Action item: Your task is to copy all of the entries exactly as they are given.

Data excerpts

===

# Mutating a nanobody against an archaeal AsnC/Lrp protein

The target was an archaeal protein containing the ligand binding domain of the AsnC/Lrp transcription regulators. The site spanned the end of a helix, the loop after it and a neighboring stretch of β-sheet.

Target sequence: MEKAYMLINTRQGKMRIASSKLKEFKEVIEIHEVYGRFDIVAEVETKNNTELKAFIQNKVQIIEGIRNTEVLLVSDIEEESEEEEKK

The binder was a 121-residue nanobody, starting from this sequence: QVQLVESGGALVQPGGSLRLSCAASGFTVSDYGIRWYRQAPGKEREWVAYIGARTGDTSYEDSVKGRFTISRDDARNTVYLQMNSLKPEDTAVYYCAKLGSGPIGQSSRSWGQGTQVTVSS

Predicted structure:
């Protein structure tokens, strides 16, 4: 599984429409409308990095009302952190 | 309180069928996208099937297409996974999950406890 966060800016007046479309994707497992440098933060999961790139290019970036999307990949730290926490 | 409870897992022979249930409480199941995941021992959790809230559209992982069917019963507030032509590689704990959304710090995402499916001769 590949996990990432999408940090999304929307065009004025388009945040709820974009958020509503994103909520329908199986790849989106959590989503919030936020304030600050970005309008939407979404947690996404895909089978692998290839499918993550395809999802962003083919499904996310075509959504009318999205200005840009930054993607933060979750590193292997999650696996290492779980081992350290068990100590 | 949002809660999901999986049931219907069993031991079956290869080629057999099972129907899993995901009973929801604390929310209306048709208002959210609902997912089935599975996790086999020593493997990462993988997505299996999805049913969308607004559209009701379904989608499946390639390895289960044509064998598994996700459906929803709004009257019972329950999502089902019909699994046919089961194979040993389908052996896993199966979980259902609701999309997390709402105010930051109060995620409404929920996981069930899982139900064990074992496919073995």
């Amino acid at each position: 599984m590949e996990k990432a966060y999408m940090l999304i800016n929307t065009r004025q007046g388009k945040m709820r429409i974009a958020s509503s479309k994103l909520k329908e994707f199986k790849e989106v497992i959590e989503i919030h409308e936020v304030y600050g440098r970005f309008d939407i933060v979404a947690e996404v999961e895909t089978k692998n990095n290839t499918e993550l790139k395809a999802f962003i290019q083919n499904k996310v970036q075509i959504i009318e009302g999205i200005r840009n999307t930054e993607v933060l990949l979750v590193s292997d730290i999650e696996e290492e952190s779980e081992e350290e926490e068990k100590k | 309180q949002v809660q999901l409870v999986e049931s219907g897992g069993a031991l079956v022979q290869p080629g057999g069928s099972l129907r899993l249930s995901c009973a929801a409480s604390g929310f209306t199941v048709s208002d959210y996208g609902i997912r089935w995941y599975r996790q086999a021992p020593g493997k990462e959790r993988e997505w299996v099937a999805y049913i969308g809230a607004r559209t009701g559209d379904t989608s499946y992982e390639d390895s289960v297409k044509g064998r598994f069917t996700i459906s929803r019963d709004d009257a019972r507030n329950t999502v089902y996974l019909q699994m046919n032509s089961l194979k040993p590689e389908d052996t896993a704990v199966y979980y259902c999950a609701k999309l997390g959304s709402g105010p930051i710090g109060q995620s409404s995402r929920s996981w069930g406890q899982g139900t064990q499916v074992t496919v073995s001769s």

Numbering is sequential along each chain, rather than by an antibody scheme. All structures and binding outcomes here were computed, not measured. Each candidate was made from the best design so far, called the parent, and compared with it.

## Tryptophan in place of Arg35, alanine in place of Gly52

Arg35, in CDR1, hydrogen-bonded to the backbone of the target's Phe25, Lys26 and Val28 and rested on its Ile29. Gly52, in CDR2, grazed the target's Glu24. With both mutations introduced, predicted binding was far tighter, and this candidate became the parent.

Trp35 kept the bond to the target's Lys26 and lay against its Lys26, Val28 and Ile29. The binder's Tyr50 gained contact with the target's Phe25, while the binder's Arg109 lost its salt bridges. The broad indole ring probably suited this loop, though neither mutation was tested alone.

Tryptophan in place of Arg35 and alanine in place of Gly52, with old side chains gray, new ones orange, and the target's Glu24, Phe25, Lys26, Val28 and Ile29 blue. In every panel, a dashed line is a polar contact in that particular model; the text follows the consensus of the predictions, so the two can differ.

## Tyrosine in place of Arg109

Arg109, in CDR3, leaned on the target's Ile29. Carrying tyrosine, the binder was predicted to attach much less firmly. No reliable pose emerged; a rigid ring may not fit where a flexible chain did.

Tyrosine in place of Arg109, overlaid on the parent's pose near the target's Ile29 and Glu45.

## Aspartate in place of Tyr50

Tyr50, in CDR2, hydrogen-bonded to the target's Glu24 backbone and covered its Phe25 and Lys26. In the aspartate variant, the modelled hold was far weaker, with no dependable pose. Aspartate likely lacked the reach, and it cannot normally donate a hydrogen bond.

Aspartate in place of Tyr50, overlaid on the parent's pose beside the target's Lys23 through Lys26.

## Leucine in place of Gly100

===

Answer space:
# Mutating a nanobody against an archaeal AsnC/Lrp protein

The target was an archaeal protein containing the ligand binding domain of the AsnC/Lrp transcription regulators. The site spanned the end of a helix, the loop after it and a neighboring stretch of β-sheet.

Target sequence: MEKAYMLINTRQGKMRIASSKLKEFKEVIEIHEVYGRFDIVAEVETKNNTELKAFIQNKVQIIEGIRNTEVLLVSDIEEESEEEEKK

The binder was a 121-residue nanobody, starting from this sequence: QVQLVESGGALVQPGGSLRLSCAASGFTVSDYGIRWYRQAPGKEREWVAYIGARTGDTSYEDSVKGRFTISRDDARNTVYLQMNSLKPEDTAVYYCAKLGSGPIGQSSRSWGQGTQVTVSS

Predicted structure:
């Protein structure tokens, strides 16, 4: 599984429409409308990095009302952190 | 309180069928996208099937297409996974999950406890 966060800016007046479309994707497992440098933060999961790139290019970036999307990949730290926490 | 409870897992022979249930409480199941995941021992959790809230559209992982069917019963507030032509590689704990959304710090995402499916001769 590949996990990432999408940090999304929307065009004025388009945040709820974009958020509503994103909520329908199986790849989106959590989503919030936020304030600050970005309008939407979404947690996404895909089978692998290839499918993550395809999802962003083919499904996310075509959504009318999205200005840009930054993607933060979750590193292997999650696996290492779980081992350290068990100590 | 949002809660999901999986049931219907069993031991079956290869080629057999099972129907899993995901009973929801604390929310209306048709208002959210609902997912089935599975996790086999020593493997990462993988997505299996999805049913969308607004559209009701379904989608499946390639390895289960044509064998598994996700459906929803709004009257019972329950999502089902019909699994046919089961194979040993389908052996896993199966979980259902609701999309997390709402105010930051109060995620409404929920996981069930899982139900064990074992496919073995």
């Amino acid at each position: 599984m590949e996990k990432a966060y999408m940090l999304i800016n929307t065009r004025q007046g388009k945040m709820r429409i974009a958020s509503s479309k994103l909520k329908e994707f199986k790849e989106v497992i959590e989503i919030h409308e936020v304030y600050g440098r970005f309008d939407i933060v979404a947690e996404v999961e895909t089978k692998n990095n290839t499918e993550l790139k395809a999802f962003i290019q083919n499904k996310v970036q075509i959504i009318e009302g999205i200005r840009n999307t930054e993607v933060l990949l979750v590193s292997d730290i999650e696996e290492e952190s779980e081992e350290e926490e068990k100590k | 309180q949002v809660q999901l409870v999986e049931s219907g897992g069993a031991l079956v022979q290869p080629g057999g069928s099972l129907r899993l249930s995901c009973a929801a409480s604390g929310f209306t199941v048709s208002d959210y996208g609902i997912r089935w995941y599975r996790q086999a021992p020593g493997k990462e959790r993988e997505w299996v099937a999805y049913i969308g809230a607004r559209t009701g559209d379904t989608s499946y992982e390639d390895s289960v297409k044509g064998r598994f069917t996700i459906s929803r019963d709004d009257a019972r507030n329950t999502v089902y996974l019909q699994m046919n032509s089961l194979k040993p590689e389908d052996t896993a704990v199966y979980y259902c999950a609701k999309l997390g959304s709402g105010p930051i710090g109060q995620s409404s995402r929920s996981w069930g406890q899982g139900t064990q499916v074992t496919v073995s001769s």

Numbering is sequential along each chain, rather than by an antibody scheme. All structures and binding outcomes here were computed, not measured. Each candidate was made from the best design so far, called the parent, and compared with it.

## Tryptophan in place of Arg35, alanine in place of Gly52

Arg35, in CDR1, hydrogen-bonded to the backbone of the target's Phe25, Lys26 and Val28 and rested on its Ile29. Gly52, in CDR2, grazed the target's Glu24. With both mutations introduced, predicted binding was far tighter, and this candidate became the parent.

Trp35 kept the bond to the target's Lys26 and lay against its Lys26, Val28 and Ile29. The binder's Tyr50 gained contact with the target's Phe25, while the binder's Arg109 lost its salt bridges. The broad indole ring probably suited this loop, though neither mutation was tested alone.

Tryptophan in place of Arg35 and alanine in place of Gly52, with old side chains gray, new ones orange, and the target's Glu24, Phe25, Lys26, Val28 and Ile29 blue. In every panel, a dashed line is a polar contact in that particular model; the text follows the consensus of the predictions, so the two can differ.

## Tyrosine in place of Arg109

Arg109, in CDR3, leaned on the target's Ile29. Carrying tyrosine, the binder was predicted to attach much less firmly. No reliable pose emerged; a rigid ring may not fit where a flexible chain did.

Tyrosine in place of Arg109, overlaid on the parent's pose near the target's Ile29 and Glu45.

## Aspartate in place of Tyr50

Tyr50, in CDR2, hydrogen-bonded to the target's Glu24 backbone and covered its Phe25 and Lys26. In the aspartate variant, the modelled hold was far weaker, with no dependable pose. Aspartate likely lacked the reach, and it cannot normally donate a hydrogen bond.

Aspartate in place of Tyr50, overlaid on the parent's pose beside the target's Lys23 through Lys26.

## Leucine in place of Gly100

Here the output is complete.